Background. Amyotrophic Lateral sclerosis (ALS) is associated with a significant distress, being linked to changes in hypothalamic-pituitary-adrenal axis activity. A loss of cortisol circadian rhythmicity in ALS patients was suggested, while more recently an increased plasma cortisol level in the disease has been reported. Objective. To assay the circadian plasma cortisol level in ALS and to study its relationship with the clinical phenotype and the rate of disease progression. Patients and methods. 135 ALS patients (Bulbar, 33; Spinal, 102; M/F = 1.73) and 110 controls (not affected by neurological or psychiatric disorders, free of drugs; M/F = 1.75) were recruited.

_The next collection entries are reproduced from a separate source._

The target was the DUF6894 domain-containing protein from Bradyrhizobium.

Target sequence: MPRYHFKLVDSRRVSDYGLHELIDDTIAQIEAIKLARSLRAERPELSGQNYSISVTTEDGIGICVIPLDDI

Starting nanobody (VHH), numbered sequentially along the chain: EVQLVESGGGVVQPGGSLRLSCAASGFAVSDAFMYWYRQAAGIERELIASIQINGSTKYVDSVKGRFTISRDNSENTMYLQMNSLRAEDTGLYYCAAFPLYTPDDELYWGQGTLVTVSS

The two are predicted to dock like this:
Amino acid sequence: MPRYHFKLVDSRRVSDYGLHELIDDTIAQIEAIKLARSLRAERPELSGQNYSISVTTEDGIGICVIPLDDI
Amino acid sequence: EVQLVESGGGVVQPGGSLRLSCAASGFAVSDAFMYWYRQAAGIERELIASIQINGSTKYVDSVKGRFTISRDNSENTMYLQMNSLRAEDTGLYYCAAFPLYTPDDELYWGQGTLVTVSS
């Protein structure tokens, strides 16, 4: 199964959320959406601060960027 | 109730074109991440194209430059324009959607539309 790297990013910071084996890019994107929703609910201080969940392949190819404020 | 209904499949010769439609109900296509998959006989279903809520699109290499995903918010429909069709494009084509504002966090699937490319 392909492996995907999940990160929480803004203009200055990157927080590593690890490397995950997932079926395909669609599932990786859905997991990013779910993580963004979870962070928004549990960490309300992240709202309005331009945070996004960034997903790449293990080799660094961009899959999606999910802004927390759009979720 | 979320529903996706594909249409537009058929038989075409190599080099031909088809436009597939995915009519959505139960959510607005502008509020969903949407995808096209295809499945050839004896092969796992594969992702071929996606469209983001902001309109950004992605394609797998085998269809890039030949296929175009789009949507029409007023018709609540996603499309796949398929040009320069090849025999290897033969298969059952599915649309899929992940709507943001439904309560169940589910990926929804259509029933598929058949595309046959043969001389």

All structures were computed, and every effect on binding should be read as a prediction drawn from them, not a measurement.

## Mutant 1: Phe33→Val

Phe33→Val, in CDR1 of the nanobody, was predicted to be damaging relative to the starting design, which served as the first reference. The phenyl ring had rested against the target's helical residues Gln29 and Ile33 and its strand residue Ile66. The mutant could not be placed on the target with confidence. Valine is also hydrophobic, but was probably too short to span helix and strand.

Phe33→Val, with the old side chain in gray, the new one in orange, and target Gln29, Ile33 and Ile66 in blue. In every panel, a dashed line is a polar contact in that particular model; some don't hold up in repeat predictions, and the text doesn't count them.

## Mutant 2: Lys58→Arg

Disease progression was scored with δFS. Morning and evening plasma cortisol levels (μg/dl) were assayed from fasting ALS patients and controls using Elecsys® Cortisol Immunoassay System. Results. We found that the morning level of cortisol in ALS patients was higher than controls (morning: ALS, 15.2 [11.5-18.9] vs Controls, 11.4 [8.8-14.3], p. <. 0.001; evening: ALS, 7.5[4.7-11.8] vs Controls, 7.9[5.4-10.0], p = 0.6). Furthermore, the hormone's level was higher in the spinal-onset group (Spinal, 15.9[11.9-19.0] vs Bulbar, 13.5[10.1-18.6] vs controls, 11.4[8.8-14.3], p. <. 0.001) and in patients with intermediate/rapid disease course. Conclusions. Morning plasma cortisol level is increased in ALS, mainly in spinal-onset patients and in those with intermediate/rapidly progressing disease. The plasmatic changes of the steroid hormone appear however too small to make it a sensitive biochemical marker in this severe neurodegenerative disease.